Today marks a milestone as I finally add something new to the “Games” tab here on the site. Chapter 1 of “The Silver Lining” is out, and it’s available for download over at the main site. Some of you might remember the demo we released for it a few years ago, and that’s basically what Chapter 1 is, in terms of puzzles and gameplay. What’s been added is a lot of polishing, as well as cut-scenes. Lots and lots of cut-scenes. And some really cool enviromental effects. And bug-fixes! Graham no longer glides around the island anymore! It’s still a very short chapter, but the game will expand nicely in later parts.
It should be noted that this game does not contain any explosions or farting ducks, as the writing staff has been very wise to keep the script away from me. I have a general idea of where the plot is going, but there’s been a lot of changes backstage, so when all five chapters are finished, it’ll be just as big a surprise to me. I could just download it off the SVN and peak ahead, but it would ruin the suspense.

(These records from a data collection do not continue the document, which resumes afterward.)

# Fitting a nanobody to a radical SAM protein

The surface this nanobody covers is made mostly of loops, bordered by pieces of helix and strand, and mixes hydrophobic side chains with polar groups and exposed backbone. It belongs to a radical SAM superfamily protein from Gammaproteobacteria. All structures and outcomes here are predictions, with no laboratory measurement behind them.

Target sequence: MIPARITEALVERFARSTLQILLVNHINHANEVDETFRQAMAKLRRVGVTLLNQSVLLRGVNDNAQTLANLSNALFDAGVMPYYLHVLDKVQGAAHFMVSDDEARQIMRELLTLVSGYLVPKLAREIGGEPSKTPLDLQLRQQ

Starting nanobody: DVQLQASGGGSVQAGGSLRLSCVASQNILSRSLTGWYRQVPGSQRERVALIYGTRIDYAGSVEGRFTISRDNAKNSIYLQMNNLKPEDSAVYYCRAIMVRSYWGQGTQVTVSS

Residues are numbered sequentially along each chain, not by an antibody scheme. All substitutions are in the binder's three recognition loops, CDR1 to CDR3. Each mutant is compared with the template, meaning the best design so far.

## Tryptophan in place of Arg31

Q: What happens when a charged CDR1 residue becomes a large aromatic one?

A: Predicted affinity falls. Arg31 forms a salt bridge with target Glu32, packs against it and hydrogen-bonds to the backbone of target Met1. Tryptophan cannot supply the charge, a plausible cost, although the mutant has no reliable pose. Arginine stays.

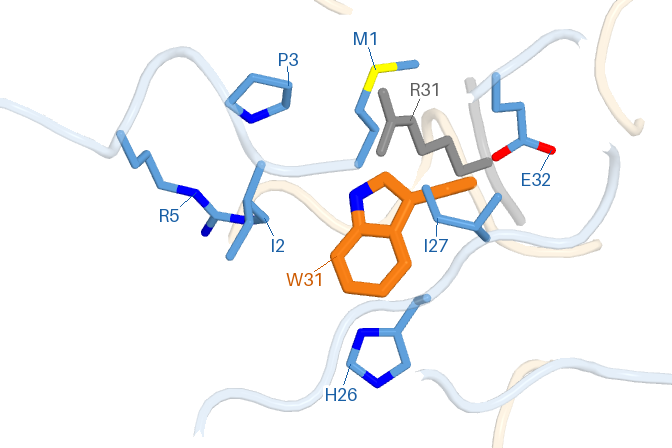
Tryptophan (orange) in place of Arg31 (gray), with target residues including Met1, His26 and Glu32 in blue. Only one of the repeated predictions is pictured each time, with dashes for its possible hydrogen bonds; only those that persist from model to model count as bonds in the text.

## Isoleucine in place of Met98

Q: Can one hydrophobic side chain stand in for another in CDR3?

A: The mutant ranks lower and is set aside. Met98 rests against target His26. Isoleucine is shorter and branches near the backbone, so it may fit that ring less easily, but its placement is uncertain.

Personally, I’ve been really impressed with everything they’ve done with the game since the Beta version. My role in this chapter has been limited to animation and some voice-work. The intro and the outro, for example, are my big babies this time around. In fact, one of the directors asked me to re-animate the big five-minute intro sequence about four times, causing me to go into a raging fit on multiple occasions. I’ve learned to be a lot more zen about it as a result. It’s good field practice for what to expect in a real animation studio.
Fun Trivia: I voice the first Winged Guard and only have two short lines in this game. Both of them sound like I’m channeling Kermit the Frog trying to be the Colonel from Monty Python’s Flying Circus.
Not-So-Fun Trivia: King Graham does not actually play a saxaphone in this game.
But-On-Second-Thought Trivia: It just occurred to me that I have a whole hard drive full of 3D King’s Quest character models – fully rigged and ready to animate. Man, I could do so much evil with these.
Clash of the Titans New Rule: Shakey Cam + 3D Glasses = NOT ALLOWED Seriously: Why not just Gaussian blur the whole movie while we’re at it? Also: Movie is very inaccurate. All historians know the Titans were killed by an angry Spartan. Also also: Ralph Fienne’s performance as Hades seems to be a compromise between the director wanting him to play Voldemort again, and Ralph wanting to play Grimer Wormtongue.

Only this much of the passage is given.